Among the entries below, only the lines from the one with "Structural biologist: No, modelled" through the one with "Structural biologist: No, it's computed" are to be retyped, exactly and without pictures.

########

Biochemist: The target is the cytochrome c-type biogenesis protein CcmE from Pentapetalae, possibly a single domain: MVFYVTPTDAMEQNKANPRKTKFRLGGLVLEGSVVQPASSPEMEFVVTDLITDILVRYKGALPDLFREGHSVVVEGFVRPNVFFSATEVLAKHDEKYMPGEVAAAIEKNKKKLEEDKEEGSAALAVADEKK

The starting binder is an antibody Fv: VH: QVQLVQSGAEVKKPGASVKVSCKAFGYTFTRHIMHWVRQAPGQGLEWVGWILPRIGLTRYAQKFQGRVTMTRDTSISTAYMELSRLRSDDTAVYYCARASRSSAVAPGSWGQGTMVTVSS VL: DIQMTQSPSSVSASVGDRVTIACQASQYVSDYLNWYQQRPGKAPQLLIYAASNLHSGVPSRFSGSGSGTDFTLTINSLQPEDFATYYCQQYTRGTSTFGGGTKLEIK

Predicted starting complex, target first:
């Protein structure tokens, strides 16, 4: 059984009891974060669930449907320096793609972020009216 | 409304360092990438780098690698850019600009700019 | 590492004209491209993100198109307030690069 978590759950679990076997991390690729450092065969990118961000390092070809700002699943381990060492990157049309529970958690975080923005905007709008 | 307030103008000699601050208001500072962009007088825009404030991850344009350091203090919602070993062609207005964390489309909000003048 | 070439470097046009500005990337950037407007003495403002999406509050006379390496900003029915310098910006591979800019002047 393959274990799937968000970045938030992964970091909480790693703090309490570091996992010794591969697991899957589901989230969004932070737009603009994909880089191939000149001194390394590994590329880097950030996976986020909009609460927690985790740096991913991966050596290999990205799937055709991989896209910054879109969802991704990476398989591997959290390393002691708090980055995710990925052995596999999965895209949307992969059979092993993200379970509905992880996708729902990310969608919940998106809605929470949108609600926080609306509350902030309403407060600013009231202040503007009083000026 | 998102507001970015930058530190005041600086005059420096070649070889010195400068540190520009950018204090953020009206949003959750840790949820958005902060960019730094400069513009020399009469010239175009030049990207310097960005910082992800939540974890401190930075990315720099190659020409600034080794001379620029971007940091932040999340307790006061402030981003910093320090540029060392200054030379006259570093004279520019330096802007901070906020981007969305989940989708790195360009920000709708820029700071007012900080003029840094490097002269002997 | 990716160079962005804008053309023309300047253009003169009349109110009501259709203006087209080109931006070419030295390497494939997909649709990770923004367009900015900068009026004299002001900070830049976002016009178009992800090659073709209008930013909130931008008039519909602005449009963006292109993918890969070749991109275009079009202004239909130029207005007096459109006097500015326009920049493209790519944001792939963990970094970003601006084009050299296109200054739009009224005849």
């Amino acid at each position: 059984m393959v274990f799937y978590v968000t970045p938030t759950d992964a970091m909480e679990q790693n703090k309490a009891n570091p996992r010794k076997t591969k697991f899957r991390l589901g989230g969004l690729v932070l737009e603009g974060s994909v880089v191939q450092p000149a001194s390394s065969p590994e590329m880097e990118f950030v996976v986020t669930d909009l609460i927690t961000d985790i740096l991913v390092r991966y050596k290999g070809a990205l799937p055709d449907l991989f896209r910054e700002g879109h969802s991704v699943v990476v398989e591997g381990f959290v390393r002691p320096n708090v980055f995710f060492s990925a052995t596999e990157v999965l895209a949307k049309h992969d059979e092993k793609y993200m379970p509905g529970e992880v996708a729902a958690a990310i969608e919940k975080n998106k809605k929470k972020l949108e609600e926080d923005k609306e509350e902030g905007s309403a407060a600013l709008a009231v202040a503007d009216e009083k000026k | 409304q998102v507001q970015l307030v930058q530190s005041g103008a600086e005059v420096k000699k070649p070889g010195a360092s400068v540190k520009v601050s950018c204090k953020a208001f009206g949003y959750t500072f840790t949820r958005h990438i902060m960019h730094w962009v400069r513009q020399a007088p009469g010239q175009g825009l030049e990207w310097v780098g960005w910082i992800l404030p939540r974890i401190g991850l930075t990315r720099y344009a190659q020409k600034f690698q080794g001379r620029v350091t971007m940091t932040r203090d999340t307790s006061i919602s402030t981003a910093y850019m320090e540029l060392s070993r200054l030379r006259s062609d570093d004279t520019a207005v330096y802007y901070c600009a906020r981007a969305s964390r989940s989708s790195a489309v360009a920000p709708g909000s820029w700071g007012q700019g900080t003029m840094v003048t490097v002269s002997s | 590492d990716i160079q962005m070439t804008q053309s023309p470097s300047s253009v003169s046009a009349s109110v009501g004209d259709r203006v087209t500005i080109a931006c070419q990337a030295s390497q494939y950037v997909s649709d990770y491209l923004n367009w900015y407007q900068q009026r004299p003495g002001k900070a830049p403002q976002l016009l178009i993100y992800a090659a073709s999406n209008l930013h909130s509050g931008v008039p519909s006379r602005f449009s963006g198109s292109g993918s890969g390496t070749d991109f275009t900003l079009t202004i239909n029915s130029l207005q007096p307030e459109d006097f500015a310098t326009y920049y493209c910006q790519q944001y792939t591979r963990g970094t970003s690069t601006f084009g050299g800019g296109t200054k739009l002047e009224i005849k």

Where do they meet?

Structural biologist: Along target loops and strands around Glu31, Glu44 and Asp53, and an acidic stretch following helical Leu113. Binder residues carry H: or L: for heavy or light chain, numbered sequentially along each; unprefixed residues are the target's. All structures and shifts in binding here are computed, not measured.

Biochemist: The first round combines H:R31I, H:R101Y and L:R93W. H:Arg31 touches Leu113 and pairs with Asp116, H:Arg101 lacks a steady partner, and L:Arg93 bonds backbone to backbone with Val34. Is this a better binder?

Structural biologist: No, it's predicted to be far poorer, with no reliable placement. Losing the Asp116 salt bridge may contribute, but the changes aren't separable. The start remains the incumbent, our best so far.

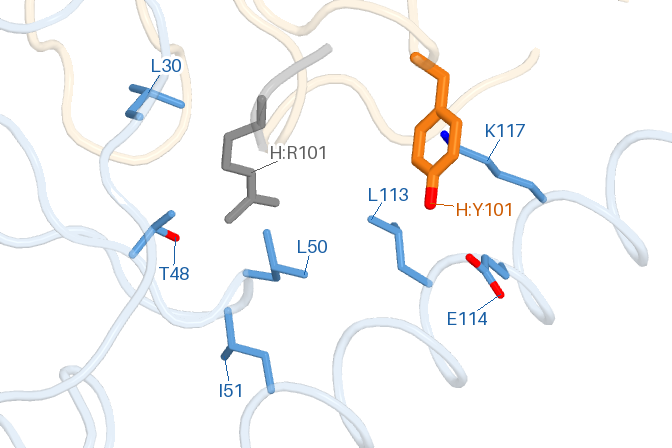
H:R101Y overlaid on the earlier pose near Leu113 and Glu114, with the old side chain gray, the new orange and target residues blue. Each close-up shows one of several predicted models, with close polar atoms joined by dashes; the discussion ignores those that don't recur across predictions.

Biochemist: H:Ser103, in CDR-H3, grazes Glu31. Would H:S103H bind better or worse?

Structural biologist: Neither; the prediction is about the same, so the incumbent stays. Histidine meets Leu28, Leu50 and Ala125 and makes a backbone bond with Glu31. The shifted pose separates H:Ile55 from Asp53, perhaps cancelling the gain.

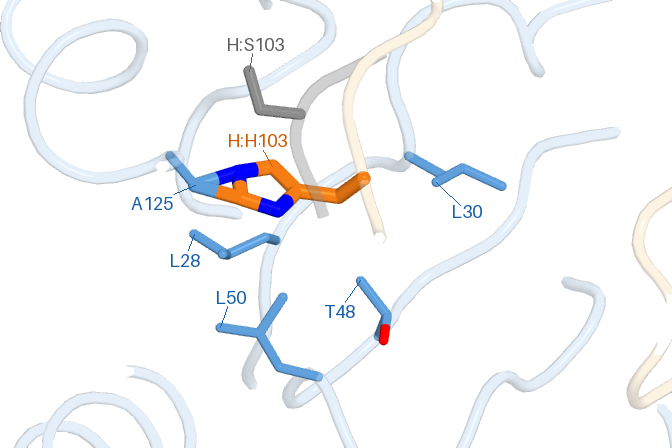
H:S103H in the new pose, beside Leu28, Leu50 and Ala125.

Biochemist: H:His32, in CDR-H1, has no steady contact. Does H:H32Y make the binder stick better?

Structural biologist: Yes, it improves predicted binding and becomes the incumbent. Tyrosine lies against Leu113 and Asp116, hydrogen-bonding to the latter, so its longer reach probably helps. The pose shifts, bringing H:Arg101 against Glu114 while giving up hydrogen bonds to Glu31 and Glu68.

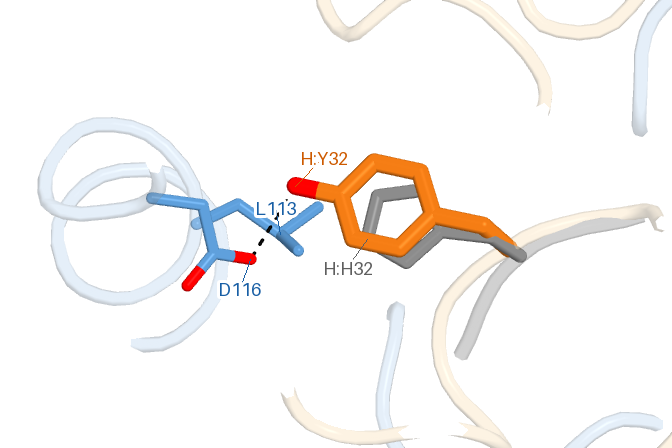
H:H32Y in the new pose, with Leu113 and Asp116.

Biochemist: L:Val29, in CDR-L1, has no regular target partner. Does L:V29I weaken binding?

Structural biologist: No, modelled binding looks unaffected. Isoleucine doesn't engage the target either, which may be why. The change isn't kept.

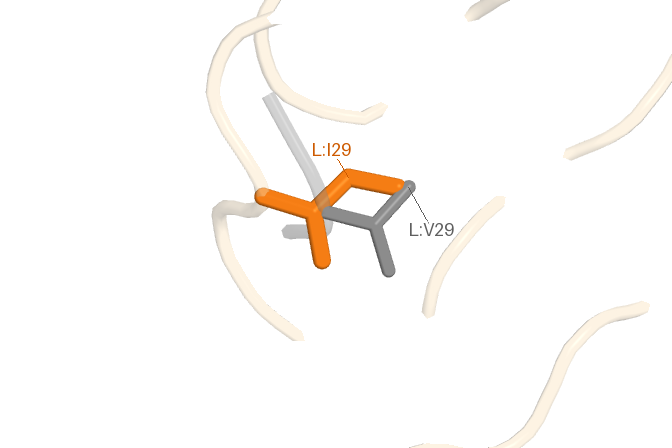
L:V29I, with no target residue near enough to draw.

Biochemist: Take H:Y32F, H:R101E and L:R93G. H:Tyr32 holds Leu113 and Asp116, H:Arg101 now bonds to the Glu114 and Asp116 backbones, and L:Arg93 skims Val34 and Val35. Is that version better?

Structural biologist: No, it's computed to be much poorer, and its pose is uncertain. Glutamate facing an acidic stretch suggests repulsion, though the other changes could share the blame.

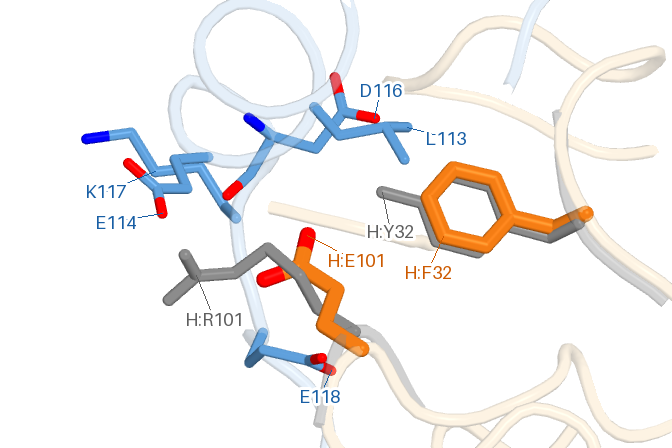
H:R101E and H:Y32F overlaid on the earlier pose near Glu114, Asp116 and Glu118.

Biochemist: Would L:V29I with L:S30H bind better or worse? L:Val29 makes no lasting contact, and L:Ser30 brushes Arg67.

########

[Answer area]:
Structural biologist: No, modelled binding looks unaffected. Isoleucine doesn't engage the target either, which may be why. The change isn't kept.

L:V29I, with no target residue near enough to draw.

Biochemist: Take H:Y32F, H:R101E and L:R93G. H:Tyr32 holds Leu113 and Asp116, H:Arg101 now bonds to the Glu114 and Asp116 backbones, and L:Arg93 skims Val34 and Val35. Is that version better?

Structural biologist: No, it's computed to be much poorer, and its pose is uncertain. Glutamate facing an acidic stretch suggests repulsion, though the other changes could share the blame.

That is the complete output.